そうすると、前作よりももっとバトル重視なゲームになると思われるかもしれませんが、現場の方が前作をリスペクトしてくださり、前作のRPG感を残していただきました。そのうえでバトルアクションの快適さを足すことにチャレンジしています。
――アクション部分のゲームバランスが気になります。
ヨコオ:齊藤さんからのリクエストでもありますが、『ニーア』のお客さんはJRPGファンが多いので、なるべく難しくないように調整をかけています。プラチナゲームズさんはアクションのエッジがきいていて難しいイメージがありますが、ほとんどアクションを遊んだことがない人でも楽しめるものを目指して作っています。
――前作のサプライズとして、アクションからアドベンチャーに変わったりといった奇想天外な展開がありました。今回も似たような計画はありますか?
ヨコオ:いろいろなゲーム性が入るのは基本的にはやっていきたいですが、前回と同じパターンを繰り返してしまうとマンネリになってしまうので、なるべくよかった部分は残して、たいくつだった部分は変えたいと思います。
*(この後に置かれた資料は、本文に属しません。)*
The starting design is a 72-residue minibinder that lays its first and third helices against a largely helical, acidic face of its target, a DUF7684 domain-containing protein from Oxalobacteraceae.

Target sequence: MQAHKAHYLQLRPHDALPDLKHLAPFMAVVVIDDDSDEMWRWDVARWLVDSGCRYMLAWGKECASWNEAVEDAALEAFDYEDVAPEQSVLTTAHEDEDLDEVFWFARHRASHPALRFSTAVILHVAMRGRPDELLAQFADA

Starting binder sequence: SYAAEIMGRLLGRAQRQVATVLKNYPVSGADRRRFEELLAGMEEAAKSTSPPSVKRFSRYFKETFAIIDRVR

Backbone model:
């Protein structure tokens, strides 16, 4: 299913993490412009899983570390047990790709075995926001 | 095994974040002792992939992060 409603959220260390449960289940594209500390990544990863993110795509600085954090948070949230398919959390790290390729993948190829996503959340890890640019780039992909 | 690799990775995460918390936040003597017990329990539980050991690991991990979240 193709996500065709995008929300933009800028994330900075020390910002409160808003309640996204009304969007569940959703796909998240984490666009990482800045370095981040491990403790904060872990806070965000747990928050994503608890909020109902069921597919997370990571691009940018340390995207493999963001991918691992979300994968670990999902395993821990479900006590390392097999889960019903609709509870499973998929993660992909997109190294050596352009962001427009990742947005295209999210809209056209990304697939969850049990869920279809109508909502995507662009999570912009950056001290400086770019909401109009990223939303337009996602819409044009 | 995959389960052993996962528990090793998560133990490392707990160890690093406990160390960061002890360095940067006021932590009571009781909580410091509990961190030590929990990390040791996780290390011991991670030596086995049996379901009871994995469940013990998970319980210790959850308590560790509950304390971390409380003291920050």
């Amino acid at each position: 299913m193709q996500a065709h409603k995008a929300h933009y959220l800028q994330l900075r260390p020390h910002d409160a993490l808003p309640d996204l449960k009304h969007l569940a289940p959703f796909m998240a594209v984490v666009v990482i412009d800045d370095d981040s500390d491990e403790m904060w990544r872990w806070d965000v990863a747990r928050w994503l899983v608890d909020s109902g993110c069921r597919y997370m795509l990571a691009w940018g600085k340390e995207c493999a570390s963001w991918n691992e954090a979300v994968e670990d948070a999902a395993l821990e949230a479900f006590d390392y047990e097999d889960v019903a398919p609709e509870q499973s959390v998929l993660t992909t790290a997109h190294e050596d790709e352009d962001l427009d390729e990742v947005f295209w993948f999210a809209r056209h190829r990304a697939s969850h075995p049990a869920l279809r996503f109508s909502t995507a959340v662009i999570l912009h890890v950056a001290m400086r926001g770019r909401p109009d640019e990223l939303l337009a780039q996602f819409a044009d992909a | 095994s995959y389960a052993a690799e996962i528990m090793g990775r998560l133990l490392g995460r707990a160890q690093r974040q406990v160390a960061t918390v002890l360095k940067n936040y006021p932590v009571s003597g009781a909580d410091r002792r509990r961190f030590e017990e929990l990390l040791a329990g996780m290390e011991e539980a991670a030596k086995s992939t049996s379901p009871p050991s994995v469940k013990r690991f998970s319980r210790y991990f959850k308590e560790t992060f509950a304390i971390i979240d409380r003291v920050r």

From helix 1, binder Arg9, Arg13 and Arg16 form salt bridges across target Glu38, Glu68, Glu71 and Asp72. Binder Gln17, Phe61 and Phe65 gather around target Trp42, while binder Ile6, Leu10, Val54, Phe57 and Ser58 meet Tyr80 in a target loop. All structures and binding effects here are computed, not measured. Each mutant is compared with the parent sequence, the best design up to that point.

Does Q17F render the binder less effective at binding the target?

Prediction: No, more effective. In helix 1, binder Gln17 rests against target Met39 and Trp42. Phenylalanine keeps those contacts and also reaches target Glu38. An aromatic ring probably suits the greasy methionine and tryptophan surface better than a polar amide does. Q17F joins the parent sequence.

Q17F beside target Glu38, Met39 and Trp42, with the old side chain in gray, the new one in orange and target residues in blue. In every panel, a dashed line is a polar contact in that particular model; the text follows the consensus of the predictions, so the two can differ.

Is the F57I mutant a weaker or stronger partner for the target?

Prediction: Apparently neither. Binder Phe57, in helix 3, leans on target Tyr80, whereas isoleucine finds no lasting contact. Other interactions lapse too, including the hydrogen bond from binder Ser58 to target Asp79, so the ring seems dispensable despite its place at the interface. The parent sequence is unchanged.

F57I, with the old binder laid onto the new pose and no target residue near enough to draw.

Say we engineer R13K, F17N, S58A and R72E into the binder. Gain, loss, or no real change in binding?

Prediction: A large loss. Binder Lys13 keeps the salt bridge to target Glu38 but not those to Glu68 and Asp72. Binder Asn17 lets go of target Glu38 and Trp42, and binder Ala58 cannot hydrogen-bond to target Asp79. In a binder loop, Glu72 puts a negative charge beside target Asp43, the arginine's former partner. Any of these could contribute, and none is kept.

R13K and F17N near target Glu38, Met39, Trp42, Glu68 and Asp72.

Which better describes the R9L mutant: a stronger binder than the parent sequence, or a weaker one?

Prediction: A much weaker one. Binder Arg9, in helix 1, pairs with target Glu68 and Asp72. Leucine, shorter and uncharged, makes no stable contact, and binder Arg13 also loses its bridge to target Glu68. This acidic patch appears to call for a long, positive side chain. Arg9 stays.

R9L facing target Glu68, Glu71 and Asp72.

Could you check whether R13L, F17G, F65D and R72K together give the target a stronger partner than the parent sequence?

テキストアドベンチャーについては悩んでいるのですが、特に欧米の方はテキストアドベンチャーが嫌いだとよく聞くので、逆に質問したいです。
――テキストアドベンチャーは十人十色だと思いますが、RPGファンであれば好むと思います。それと同時にアクションを好むファンだと退屈に思う懸念があります。そのバランスは取りにくいでしょうか?
ヨコオ:『ニーア』はバランスがとれたゲームではないので、ぐちゃぐちゃとなっていいと思います。お客さんからテキストアドベンチャーが欲しいという声があれば入れたいと思います。
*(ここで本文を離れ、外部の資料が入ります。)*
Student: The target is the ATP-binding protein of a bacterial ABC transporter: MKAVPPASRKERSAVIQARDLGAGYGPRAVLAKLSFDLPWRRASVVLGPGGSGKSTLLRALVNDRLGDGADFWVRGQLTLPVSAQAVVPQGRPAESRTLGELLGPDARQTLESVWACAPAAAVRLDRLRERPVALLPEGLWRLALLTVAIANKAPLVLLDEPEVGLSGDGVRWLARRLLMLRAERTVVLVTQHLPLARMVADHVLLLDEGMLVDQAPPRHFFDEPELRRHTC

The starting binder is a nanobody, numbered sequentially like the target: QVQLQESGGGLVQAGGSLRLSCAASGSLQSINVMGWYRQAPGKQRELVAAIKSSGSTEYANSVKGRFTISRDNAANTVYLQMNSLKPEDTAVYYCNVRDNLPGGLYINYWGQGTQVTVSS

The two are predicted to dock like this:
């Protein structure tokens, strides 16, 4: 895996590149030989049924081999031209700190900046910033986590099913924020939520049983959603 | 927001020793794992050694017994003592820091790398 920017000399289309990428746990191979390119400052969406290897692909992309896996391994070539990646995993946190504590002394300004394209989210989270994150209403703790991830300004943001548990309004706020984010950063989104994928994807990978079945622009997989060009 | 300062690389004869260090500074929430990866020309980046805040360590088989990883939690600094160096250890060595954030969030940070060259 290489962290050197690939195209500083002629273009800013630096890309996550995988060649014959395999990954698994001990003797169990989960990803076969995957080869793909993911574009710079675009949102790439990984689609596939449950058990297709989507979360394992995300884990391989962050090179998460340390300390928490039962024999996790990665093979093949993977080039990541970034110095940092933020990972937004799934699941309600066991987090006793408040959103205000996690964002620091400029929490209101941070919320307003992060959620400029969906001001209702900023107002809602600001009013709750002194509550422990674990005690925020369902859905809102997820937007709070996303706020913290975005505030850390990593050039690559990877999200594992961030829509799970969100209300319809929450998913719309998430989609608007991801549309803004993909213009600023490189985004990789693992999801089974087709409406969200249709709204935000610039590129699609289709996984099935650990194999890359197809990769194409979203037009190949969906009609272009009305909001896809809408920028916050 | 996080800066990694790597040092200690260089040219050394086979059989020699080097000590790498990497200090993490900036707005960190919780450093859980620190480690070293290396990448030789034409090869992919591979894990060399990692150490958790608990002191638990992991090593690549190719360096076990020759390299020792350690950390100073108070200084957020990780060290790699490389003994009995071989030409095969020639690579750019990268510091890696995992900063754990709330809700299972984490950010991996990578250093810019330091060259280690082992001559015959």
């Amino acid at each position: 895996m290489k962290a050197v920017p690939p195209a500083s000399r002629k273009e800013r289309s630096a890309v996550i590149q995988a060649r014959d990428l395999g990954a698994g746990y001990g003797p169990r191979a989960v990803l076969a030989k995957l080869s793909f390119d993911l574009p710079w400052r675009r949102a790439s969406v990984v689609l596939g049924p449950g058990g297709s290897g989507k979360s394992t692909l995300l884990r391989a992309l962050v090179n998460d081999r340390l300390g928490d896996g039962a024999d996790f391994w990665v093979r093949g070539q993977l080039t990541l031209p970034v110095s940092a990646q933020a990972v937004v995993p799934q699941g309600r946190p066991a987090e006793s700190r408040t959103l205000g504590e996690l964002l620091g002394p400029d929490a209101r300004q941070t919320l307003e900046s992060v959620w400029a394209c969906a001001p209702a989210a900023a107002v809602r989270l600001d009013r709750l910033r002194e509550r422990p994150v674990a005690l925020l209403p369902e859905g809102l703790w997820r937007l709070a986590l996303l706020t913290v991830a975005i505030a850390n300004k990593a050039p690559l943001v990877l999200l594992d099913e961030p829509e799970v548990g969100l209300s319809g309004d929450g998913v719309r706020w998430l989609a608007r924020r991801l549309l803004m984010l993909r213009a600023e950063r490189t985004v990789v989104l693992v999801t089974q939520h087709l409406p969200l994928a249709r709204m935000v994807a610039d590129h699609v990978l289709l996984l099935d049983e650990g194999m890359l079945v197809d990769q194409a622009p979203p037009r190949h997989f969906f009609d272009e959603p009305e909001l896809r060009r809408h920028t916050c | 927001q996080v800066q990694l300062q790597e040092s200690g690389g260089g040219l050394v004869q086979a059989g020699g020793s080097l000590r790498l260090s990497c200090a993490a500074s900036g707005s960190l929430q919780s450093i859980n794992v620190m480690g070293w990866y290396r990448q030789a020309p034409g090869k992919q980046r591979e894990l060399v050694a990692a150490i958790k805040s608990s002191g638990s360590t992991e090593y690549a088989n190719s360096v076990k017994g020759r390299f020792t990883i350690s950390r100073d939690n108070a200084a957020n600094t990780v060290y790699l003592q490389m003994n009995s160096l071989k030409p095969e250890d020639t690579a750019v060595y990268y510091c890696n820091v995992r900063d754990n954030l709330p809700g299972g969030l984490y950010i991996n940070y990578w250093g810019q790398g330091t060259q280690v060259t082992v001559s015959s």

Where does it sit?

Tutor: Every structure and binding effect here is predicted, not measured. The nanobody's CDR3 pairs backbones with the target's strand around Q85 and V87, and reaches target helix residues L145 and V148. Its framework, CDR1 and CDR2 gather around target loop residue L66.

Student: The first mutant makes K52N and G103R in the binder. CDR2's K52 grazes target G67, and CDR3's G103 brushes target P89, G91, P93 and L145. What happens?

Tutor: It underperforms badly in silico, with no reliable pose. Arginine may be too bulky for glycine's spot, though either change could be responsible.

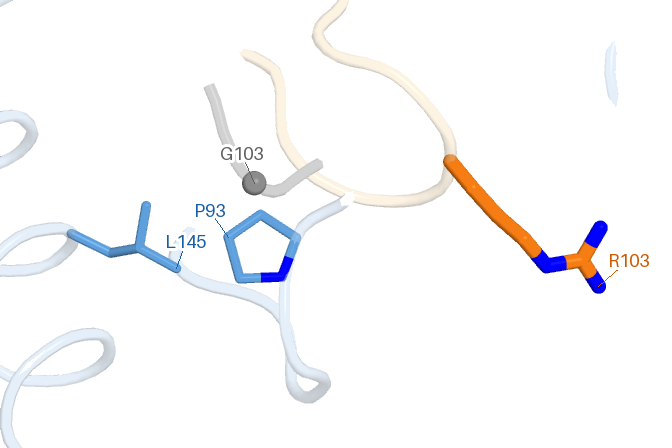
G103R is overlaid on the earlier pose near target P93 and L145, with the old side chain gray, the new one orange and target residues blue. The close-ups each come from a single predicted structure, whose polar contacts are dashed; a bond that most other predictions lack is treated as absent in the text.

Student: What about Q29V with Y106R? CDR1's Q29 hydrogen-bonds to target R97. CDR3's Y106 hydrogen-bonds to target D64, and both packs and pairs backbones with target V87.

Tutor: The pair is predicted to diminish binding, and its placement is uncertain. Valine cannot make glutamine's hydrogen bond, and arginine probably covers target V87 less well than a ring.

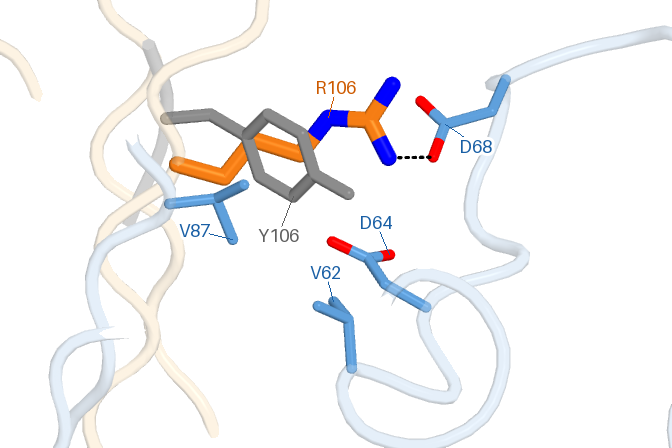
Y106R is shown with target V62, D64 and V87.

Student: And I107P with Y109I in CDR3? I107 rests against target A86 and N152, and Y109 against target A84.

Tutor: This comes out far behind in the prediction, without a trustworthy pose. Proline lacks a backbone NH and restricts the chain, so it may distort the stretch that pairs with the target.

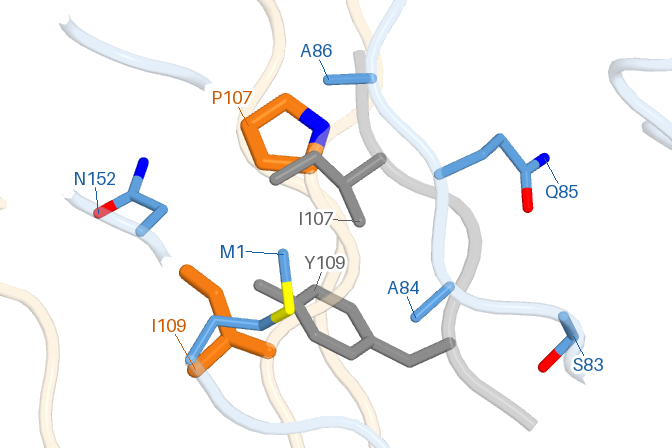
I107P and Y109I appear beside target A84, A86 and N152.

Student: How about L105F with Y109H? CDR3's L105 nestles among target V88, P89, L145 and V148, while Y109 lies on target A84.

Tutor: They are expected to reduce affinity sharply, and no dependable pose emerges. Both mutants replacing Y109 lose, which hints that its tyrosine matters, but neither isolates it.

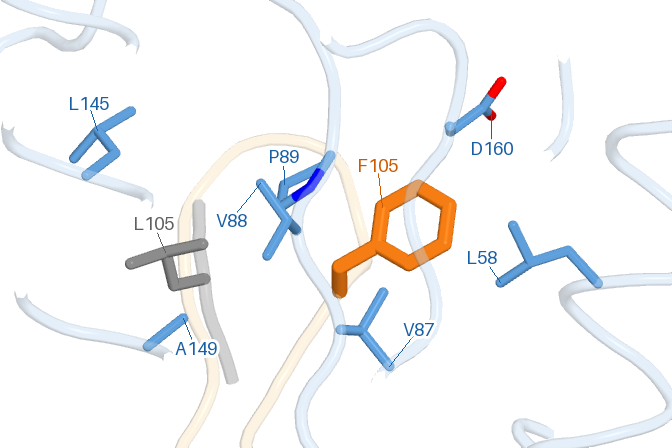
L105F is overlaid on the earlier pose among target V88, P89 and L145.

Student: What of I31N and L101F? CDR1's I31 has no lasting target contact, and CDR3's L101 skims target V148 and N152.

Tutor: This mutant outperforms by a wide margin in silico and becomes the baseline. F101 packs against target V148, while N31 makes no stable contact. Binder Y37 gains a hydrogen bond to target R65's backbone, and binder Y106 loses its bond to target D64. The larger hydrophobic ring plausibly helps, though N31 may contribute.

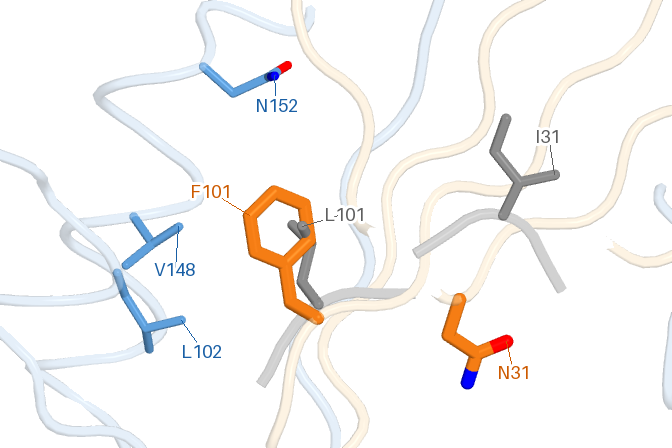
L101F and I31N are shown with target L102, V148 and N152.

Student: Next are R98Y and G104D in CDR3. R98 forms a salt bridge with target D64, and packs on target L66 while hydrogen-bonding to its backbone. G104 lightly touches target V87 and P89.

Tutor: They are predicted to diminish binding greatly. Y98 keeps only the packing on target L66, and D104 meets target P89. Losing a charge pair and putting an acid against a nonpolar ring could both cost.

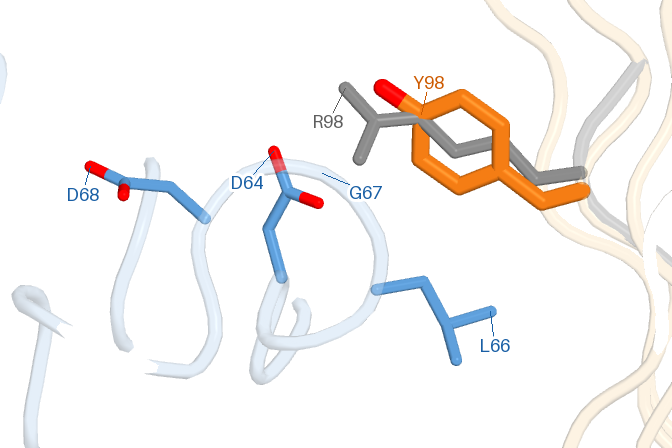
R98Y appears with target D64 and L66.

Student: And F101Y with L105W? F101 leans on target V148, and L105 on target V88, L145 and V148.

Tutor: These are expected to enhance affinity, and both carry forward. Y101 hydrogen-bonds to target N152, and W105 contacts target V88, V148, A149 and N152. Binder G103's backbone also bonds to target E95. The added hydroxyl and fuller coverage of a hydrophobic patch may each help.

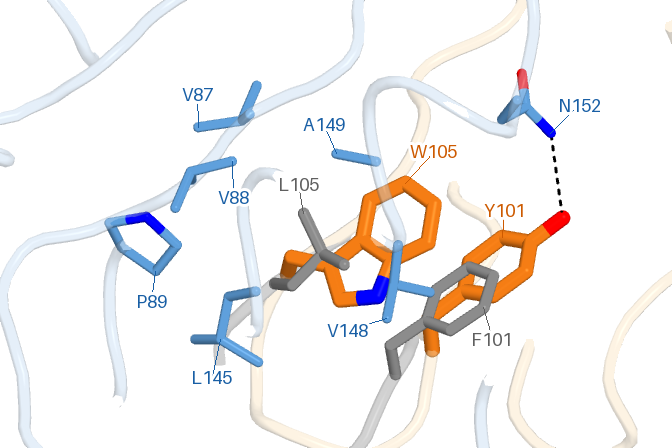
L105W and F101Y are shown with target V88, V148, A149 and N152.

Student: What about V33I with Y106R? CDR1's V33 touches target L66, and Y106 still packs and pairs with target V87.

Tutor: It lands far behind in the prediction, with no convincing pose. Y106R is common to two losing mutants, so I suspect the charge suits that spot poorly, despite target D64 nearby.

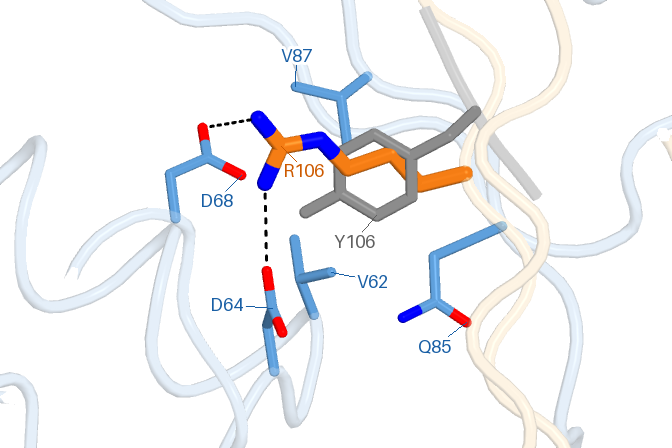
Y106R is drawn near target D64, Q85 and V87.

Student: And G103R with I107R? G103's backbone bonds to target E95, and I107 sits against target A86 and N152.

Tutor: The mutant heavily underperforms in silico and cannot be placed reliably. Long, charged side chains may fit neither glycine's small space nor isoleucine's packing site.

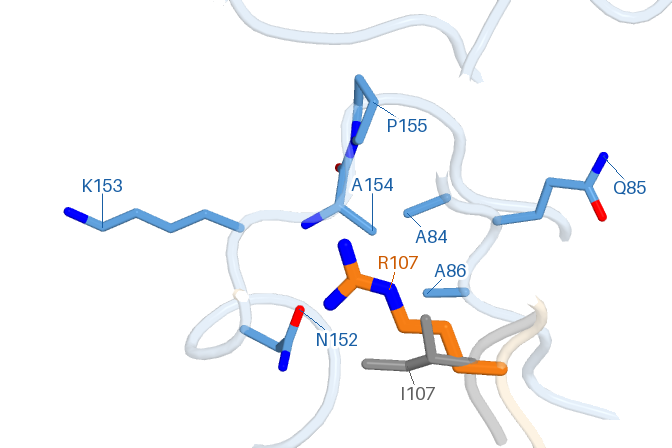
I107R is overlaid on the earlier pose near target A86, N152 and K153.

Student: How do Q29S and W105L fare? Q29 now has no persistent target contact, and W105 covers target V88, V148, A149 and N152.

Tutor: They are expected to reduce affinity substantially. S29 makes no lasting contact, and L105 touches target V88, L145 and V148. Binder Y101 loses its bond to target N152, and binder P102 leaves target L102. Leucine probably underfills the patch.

――好みは十人十色なので最終的にはヨコオさんに決めていただければと思います(笑)。
ヨコオ:サイコロで決めます。
――前作では特別な言語を作って曲に登場させていましたが、今回の音楽について教えてください。
ヨコオ:前回と一緒のことをやってしまうと飽きてしまうので、新しい挑戦はしていきたいと考えています。前回にあったような造語はボーカルのエミ・エヴァンスさんがその場でアレンジされたもので、特殊な才能です。今回もできればお願いしたいのですが、まだオファーしていないので断られたら入らない可能性があります。
――あるエリアにいくと2人のキャラがいて話しかけると歌いだす演出がありますが、聞き入ってしまいました。そのような演出や素晴らしい曲があるとうれしいです。
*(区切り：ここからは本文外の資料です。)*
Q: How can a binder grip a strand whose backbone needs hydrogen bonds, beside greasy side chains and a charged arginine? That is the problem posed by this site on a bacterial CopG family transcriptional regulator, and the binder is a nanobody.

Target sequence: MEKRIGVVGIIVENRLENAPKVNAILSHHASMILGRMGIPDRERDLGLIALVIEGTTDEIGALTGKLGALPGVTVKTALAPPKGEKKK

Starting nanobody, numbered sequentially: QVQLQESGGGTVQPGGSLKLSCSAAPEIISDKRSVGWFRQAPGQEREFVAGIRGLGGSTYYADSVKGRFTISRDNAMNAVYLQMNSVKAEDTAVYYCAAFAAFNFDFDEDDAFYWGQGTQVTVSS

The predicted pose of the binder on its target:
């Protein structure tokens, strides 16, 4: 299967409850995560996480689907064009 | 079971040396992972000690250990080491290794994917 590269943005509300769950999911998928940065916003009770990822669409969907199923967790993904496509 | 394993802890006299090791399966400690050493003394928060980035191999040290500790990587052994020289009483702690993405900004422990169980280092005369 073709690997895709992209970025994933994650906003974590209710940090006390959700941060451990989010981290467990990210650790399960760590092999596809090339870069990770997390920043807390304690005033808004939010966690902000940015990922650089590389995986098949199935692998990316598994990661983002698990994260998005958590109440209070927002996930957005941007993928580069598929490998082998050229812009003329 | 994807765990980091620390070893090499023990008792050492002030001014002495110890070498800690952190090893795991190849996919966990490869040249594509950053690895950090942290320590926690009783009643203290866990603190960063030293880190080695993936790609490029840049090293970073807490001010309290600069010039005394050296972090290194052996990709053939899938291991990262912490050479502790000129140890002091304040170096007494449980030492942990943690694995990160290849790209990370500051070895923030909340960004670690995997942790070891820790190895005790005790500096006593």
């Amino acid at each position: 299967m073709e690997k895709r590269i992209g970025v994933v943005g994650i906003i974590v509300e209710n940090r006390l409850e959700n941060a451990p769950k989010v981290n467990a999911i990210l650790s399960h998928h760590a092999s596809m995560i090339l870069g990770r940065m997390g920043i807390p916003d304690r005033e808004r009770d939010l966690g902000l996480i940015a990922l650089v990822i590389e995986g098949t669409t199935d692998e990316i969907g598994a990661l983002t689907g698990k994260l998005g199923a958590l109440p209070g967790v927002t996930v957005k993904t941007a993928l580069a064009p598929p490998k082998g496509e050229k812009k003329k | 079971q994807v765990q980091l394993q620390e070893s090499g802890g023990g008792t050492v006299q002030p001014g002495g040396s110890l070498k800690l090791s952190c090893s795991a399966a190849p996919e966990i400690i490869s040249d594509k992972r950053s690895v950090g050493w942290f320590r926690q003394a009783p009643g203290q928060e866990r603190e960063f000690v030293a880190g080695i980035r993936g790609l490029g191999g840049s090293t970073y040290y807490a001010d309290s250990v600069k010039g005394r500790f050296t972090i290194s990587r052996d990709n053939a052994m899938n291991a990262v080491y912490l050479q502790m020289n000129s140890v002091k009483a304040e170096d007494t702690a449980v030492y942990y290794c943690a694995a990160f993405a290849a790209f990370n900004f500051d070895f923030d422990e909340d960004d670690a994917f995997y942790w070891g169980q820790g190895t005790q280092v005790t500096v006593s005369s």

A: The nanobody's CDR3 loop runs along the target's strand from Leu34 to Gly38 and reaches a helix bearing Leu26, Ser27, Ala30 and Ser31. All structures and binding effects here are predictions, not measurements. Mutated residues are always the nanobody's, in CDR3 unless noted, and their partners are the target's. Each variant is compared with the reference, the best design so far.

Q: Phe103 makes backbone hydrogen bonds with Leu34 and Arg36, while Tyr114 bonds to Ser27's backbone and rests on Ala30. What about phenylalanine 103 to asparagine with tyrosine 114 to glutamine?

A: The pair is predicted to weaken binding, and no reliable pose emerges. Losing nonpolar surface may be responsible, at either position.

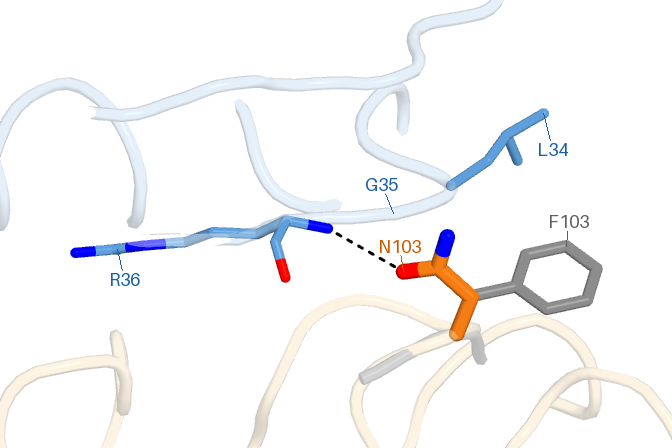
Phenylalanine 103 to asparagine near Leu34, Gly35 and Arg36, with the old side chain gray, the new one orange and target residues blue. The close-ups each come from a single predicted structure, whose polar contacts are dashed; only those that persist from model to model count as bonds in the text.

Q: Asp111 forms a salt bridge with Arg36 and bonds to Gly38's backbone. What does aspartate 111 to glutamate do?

ヨコオ:音楽をほめていただくのはうれしいのですが、ゲームより音楽のほうをほめられることが多くて、嫉妬してしまいます。
齊藤:岡部さんには前作の何曲かをアレンジして新作にも収録できるようお願いしているので、楽しみにしていただければと思います。
――前作のエンディングの1つに非常に難しい選択を迫るものがありましたが、そのような演出は新作でもありますか?
ヨコオ:何かしらはやりたいと思いますが、同じではないと思います。何かが起きるようにしたいとはいつも思っています。
齊藤:前作はかなりショッキングな仕様だったので、それは超えないでしょうと思いますが、この人は何を考えているかわからないので、ビックリするものを入れてくると思います。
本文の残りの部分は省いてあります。